Find: Exit temperature T_2 and work required per kilogram of air w_{12} for compression.
Known: Initial pressure P_1 = 100 kPa, initial temperature T_1 = 20 °C = 293.15 K, final pressure P_2 = 400 kPa, adiabatic process so Q_{12} = 0.
Assumptions: Air is an ideal gas with constant specific heat, the process is reversible and adiabatic so ∆s = 0, changes in kinetic and potential energy are negligible in the compressor.
Governing equations:
Isentropic process (ideal gas) \frac{T_2}{T_1}= \left\lgroup\frac{P_2}{P_1}\right\rgroup ^{(γ-1)/γ}
First law (control volume) w_{12}=h_2-h_1=c_p(T_2-T_1)

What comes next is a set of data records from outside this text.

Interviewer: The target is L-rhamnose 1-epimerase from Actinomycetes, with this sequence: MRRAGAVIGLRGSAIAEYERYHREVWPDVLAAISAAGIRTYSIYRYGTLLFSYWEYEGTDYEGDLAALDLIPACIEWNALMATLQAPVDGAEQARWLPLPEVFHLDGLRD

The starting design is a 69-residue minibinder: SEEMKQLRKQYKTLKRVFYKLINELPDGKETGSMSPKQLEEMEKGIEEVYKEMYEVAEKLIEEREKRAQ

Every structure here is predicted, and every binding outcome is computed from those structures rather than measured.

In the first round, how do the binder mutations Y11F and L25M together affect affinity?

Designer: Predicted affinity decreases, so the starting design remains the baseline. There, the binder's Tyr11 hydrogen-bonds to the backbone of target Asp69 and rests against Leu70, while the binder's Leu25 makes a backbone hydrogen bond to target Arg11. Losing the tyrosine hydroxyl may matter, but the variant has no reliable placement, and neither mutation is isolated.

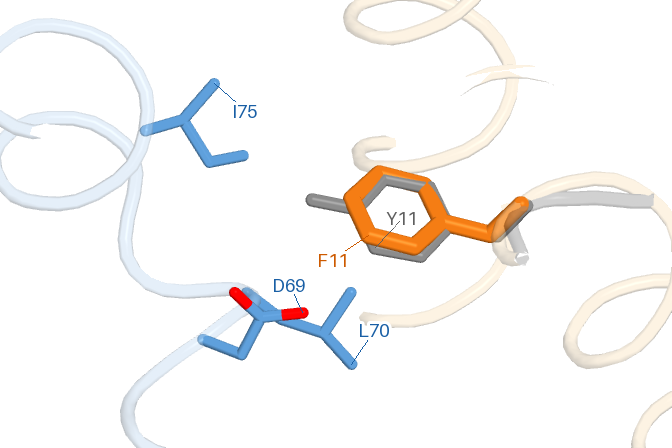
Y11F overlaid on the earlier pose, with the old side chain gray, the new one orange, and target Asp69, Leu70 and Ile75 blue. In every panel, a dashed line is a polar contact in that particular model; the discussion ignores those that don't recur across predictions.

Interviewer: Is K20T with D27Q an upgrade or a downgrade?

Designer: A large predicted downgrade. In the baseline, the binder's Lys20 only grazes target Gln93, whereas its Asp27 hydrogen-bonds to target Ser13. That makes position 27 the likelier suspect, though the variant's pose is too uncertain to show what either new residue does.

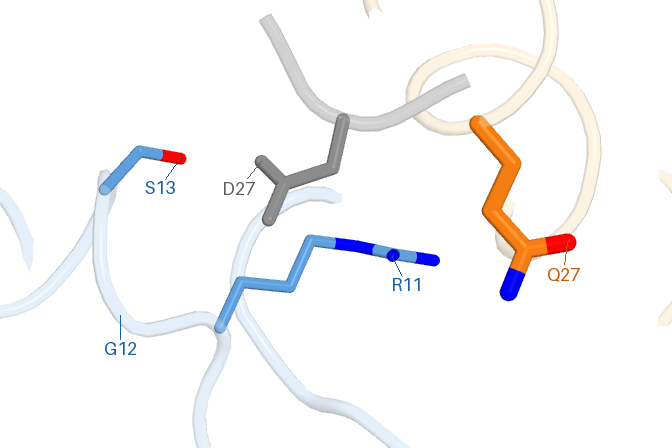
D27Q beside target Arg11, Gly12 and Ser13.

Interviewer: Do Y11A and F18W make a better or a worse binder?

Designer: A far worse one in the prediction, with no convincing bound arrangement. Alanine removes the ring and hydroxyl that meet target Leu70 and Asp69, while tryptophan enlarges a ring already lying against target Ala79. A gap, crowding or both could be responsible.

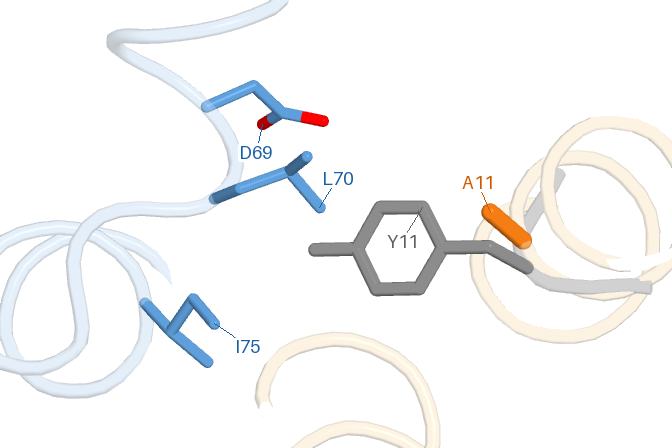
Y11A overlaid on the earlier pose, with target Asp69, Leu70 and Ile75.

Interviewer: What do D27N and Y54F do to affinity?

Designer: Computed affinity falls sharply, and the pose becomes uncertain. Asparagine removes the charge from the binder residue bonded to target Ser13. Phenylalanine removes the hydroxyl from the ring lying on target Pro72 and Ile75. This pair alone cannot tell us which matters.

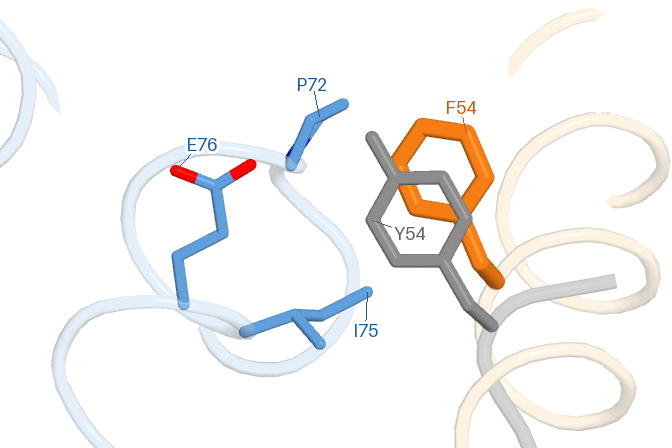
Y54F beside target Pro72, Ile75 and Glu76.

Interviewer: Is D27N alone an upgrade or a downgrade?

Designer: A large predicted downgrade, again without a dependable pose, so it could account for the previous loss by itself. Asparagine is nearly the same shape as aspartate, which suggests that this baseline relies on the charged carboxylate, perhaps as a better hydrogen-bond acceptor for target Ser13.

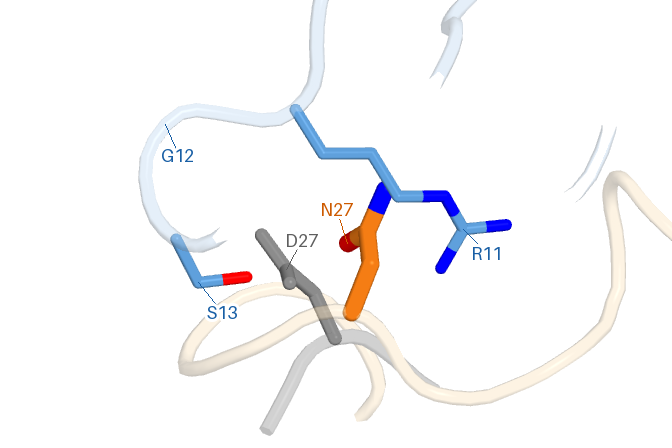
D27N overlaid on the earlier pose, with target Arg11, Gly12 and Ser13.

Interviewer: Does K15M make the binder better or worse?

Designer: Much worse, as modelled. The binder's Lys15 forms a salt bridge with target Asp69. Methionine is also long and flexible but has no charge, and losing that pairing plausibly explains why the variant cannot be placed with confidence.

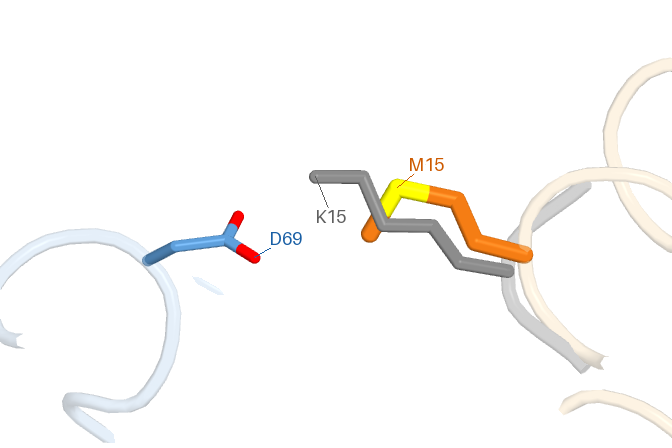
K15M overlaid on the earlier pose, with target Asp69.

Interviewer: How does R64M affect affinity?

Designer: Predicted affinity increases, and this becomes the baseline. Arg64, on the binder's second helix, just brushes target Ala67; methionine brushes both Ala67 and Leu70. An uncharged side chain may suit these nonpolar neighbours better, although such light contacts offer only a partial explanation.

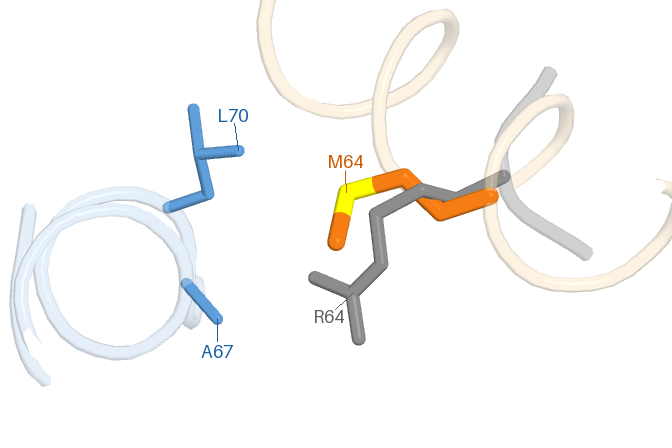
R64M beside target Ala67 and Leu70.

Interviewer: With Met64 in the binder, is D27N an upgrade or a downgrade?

Properties: Air at 293.15 K (interpolation) has specific heat c_p = 1.004 kJ / kgK (Appendix 4), specific heat ratio of air at 293.15 K (interpolation) γ = 1.400 (Appendix 4).
The exit temperature is
T_2=T_1\left\lgroup\frac{P_2}{P_1}\right\rgroup ^{(γ-1)/γ} , \\ T_2 = 293.15 \ K\left\lgroup \frac{400 \ kPa}{100 \ kPa}\right\rgroup ^{(1.400-1)/1.400}=435.66 \ K
The work done per kilogram of gas is
w_{12}=c_p(T_2-T_1)=1.004 \ kJ/kgK \times (435.66 \ K -293.15 \ K)=143.19 \ kJ/kg
Answer: The exit temperature is 435.7 K and the work done per unit mass of air is 143.2 kJ / kg.